- Data for review:
* * *
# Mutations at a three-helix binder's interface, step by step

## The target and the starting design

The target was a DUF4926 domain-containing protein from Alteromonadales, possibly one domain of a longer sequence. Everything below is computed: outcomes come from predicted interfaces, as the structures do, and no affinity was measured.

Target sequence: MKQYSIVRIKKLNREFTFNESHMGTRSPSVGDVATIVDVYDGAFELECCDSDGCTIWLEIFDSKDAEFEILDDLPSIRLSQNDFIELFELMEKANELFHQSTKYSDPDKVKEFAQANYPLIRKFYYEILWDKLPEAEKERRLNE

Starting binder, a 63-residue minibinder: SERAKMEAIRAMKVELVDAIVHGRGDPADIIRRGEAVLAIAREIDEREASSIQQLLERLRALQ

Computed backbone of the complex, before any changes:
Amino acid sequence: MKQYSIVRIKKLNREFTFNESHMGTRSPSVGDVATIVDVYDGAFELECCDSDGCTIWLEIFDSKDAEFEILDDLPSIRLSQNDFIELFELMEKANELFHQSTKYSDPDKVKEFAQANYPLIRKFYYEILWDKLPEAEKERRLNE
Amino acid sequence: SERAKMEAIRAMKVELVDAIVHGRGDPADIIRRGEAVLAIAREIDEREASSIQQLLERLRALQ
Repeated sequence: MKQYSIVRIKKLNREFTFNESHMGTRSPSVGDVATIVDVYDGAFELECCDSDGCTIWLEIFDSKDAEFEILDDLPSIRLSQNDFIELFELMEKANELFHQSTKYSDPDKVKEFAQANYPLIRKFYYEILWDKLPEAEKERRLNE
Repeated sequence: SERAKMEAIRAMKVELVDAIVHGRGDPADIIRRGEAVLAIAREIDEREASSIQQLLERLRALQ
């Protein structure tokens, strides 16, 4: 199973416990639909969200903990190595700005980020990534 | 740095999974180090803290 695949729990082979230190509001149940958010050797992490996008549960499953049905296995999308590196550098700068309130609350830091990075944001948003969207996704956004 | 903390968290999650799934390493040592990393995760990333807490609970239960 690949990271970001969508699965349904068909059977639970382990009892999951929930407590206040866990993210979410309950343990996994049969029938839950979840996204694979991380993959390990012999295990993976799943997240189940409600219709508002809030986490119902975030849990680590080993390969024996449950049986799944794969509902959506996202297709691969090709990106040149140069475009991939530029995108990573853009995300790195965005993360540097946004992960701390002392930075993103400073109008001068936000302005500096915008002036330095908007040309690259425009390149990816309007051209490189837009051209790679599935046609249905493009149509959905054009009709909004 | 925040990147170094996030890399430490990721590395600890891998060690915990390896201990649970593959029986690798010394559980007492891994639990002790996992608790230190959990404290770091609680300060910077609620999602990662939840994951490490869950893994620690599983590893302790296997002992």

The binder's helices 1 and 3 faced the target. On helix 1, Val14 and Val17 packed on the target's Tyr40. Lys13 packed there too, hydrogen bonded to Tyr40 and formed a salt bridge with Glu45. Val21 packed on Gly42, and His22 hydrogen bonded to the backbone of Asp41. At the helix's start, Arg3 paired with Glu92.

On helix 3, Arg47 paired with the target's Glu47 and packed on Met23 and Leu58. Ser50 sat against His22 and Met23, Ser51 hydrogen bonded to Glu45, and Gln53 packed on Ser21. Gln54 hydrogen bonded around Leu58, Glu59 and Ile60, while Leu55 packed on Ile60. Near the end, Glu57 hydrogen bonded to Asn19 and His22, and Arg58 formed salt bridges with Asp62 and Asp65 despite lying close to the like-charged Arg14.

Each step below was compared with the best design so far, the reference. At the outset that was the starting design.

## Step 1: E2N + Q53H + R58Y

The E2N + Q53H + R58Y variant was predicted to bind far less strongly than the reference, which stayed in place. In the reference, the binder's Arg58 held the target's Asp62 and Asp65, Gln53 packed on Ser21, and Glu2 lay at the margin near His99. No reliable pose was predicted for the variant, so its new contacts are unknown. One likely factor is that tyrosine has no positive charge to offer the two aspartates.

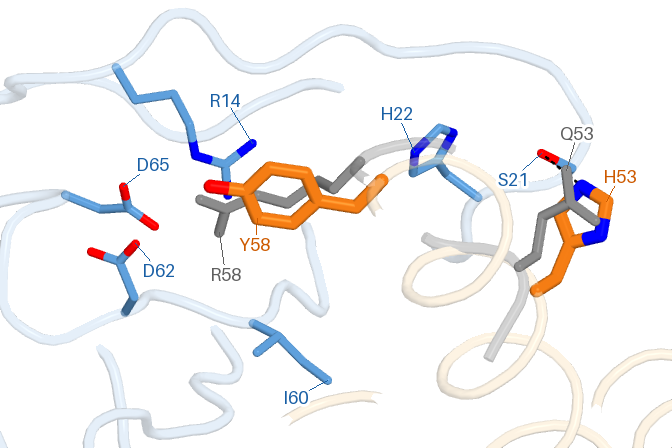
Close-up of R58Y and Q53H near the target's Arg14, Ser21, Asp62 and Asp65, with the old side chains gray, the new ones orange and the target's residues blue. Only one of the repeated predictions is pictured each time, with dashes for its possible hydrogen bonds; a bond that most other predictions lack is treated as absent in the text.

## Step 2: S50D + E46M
* * *
- Activity: Show every line from the entries above in which the word "predicted" appears.

- Written response:
The target was a DUF4926 domain-containing protein from Alteromonadales, possibly one domain of a longer sequence. Everything below is computed: outcomes come from predicted interfaces, as the structures do, and no affinity was measured.
The E2N + Q53H + R58Y variant was predicted to bind far less strongly than the reference, which stayed in place. In the reference, the binder's Arg58 held the target's Asp62 and Asp65, Gln53 packed on Ser21, and Glu2 lay at the margin near His99. No reliable pose was predicted for the variant, so its new contacts are unknown. One likely factor is that tyrosine has no positive charge to offer the two aspartates.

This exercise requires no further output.